The COVID-19 pandemic has put breakthrough technologies like AI, Machine Learning, and data analytics to test in real-time. For a long time now, the capabilities of AI and Machine learning have been the talk of the town, and people have been eager to see how these sophisticated algorithms can help humanity in the event of a catastrophe.
While countries are grappling to control the spread of the coronavirus with the aid of technological advancements, this article discusses whether AI is capable of predicting disease threats or not.
AI in the wake of COVID-19 pandemic
BlueDot, a Canadian artificial intelligence firm has been in limelight recently for displaying its advanced capabilities in AI when it comes to predicting diseases. The firm’s AI algorithm predicted the outbreak of the COVID-19 pandemic and issued warnings ahead of the World Health Organization. The Algorithm leveraged huge amounts of data collated from airline data, reports from animal and plants disease tracking networks, and stories across various languages to predict disease outbreaks and trace disease spreads.
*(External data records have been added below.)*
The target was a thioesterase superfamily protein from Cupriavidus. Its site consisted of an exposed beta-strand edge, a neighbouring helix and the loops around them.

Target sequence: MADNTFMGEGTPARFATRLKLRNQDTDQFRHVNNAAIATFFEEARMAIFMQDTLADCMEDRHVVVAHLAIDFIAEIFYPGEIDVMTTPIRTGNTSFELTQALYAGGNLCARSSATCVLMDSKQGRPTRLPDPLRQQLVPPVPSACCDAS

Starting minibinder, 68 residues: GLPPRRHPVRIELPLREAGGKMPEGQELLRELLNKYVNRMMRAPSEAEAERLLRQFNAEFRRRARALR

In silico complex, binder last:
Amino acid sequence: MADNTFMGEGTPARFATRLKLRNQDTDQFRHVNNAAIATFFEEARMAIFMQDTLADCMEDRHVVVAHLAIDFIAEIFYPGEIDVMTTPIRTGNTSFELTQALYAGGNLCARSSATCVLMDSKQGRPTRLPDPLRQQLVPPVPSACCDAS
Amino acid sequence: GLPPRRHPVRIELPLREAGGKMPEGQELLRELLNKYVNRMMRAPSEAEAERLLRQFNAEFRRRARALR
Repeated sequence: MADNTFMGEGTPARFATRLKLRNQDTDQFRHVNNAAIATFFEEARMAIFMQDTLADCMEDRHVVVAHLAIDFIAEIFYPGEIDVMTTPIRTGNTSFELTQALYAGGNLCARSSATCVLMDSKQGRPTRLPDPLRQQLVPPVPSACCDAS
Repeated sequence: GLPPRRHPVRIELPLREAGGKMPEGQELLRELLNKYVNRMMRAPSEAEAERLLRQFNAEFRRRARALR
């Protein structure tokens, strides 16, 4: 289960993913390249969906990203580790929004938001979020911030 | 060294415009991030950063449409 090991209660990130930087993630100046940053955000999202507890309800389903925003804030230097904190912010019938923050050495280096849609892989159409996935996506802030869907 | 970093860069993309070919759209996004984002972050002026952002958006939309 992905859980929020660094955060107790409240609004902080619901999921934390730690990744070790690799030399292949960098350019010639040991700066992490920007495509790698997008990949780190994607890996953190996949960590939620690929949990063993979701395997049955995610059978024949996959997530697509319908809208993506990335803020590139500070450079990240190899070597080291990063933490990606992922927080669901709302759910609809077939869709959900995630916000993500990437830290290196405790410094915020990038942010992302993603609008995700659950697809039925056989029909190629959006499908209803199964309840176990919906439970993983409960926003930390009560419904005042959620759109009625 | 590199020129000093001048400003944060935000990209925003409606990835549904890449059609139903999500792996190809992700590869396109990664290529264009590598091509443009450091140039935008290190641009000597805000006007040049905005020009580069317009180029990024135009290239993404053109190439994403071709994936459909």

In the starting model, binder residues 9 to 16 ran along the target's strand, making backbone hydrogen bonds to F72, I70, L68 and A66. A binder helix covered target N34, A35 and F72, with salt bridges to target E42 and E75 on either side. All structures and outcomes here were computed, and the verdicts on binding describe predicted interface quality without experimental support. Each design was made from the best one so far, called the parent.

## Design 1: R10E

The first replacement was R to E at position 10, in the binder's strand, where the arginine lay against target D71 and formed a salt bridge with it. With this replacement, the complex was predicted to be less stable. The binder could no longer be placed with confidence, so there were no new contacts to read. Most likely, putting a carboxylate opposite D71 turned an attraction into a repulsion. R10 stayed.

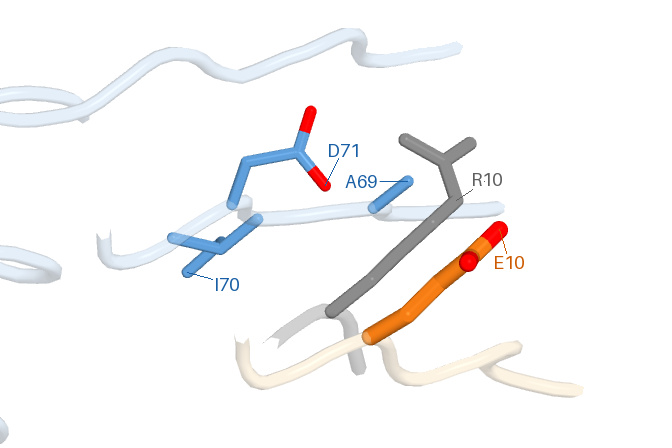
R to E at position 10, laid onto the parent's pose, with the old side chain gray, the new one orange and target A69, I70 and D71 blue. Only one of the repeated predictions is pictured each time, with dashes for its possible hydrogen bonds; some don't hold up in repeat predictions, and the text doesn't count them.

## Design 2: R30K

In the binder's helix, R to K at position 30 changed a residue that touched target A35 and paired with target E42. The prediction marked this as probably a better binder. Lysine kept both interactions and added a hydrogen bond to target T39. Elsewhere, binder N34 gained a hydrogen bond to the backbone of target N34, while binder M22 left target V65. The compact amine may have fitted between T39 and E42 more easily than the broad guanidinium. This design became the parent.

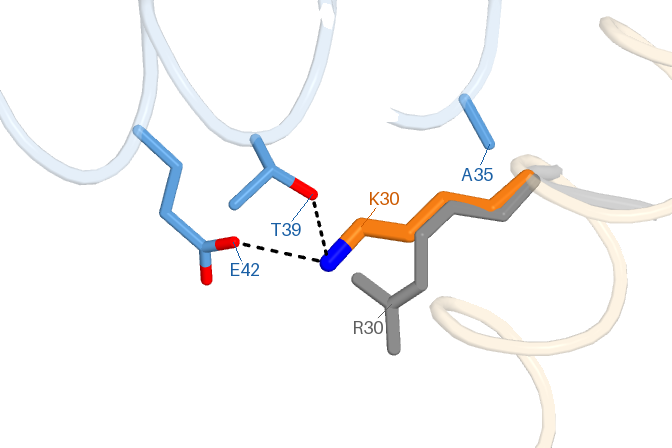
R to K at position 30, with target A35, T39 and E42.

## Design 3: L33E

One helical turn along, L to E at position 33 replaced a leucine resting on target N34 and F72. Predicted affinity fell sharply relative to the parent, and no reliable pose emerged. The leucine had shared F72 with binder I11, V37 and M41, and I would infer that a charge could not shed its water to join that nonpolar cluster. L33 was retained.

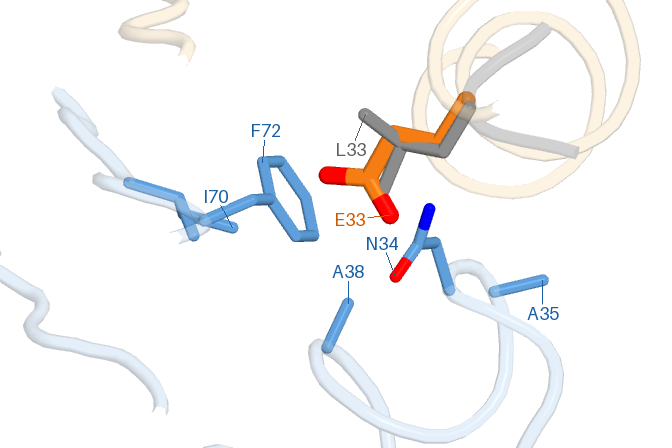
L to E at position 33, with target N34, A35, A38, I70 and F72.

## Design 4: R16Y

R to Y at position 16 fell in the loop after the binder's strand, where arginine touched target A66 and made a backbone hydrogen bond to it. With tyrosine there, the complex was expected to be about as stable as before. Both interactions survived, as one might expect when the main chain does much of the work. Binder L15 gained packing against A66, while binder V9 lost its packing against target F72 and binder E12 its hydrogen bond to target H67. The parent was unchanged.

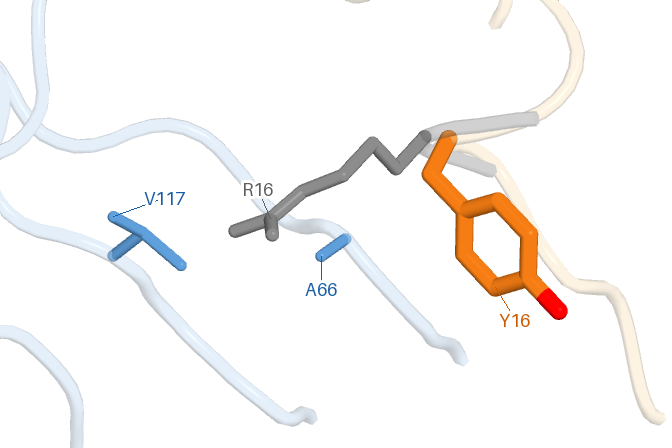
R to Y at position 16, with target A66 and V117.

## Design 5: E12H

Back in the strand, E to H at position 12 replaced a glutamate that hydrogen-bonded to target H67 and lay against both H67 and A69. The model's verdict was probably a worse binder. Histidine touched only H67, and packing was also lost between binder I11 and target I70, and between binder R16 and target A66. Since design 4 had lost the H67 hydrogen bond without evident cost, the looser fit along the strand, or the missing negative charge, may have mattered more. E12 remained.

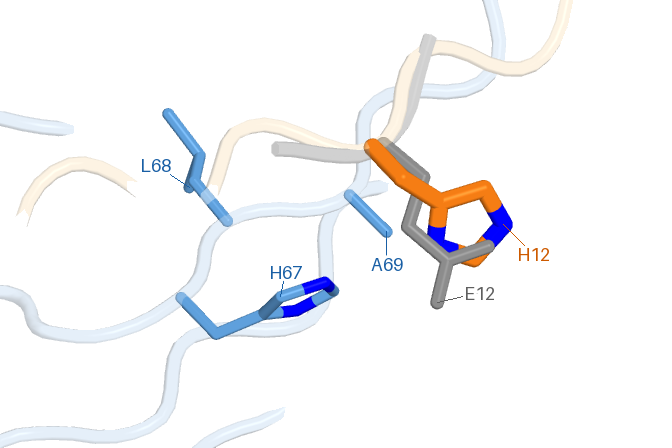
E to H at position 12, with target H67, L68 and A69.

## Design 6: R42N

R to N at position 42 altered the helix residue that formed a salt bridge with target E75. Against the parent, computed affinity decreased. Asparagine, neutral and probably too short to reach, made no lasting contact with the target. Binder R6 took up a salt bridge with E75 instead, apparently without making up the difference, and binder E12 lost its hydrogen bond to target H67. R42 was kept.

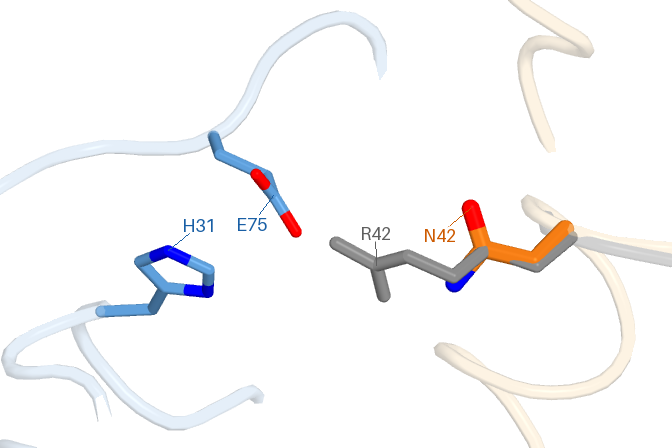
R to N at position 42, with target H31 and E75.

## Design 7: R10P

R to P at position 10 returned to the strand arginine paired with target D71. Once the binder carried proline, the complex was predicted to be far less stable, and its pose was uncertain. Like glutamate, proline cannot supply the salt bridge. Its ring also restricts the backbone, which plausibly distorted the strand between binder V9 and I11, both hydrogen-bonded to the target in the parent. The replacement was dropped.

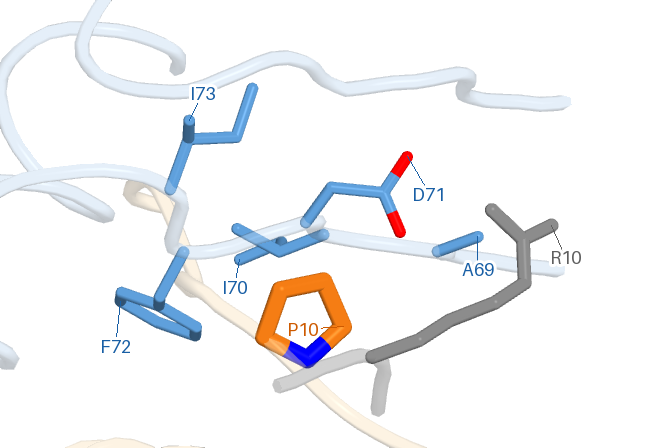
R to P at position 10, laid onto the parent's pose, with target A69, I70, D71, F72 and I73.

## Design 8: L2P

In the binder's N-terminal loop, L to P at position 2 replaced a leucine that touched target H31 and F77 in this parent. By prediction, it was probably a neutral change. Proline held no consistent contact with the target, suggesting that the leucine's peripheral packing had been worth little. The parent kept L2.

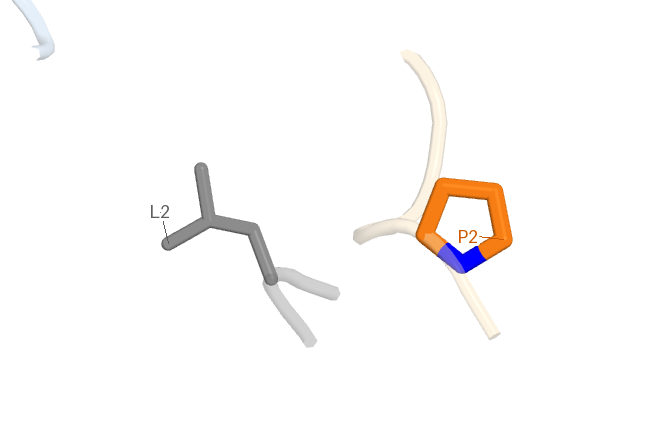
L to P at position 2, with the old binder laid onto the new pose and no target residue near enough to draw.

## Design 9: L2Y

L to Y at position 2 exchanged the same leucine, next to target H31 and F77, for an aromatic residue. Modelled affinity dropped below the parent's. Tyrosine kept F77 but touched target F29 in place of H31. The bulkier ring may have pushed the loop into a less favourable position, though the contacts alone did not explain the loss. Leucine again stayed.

Companies like BlueDot and Metabiota use Natural Language Processing (NLP) algorithms to monitor official healthcare reports, news outlets, social media data, air-travel data, and any other such relevant data to predict the spread of a disease. Metabiota’s report on the COVID-19 pandemic is a solid case in point when it comes to assessing AI’s prediction capabilities. The firm’s report on Feb 25th predicted 127,000 cumulative cases around the globe by March 3rd and also anticipated a list of countries that may report new cases vis a vis the coronavirus infections. The countries include China, Italy, Iran, and the US. Well, seemingly, the results seem fairly accurate.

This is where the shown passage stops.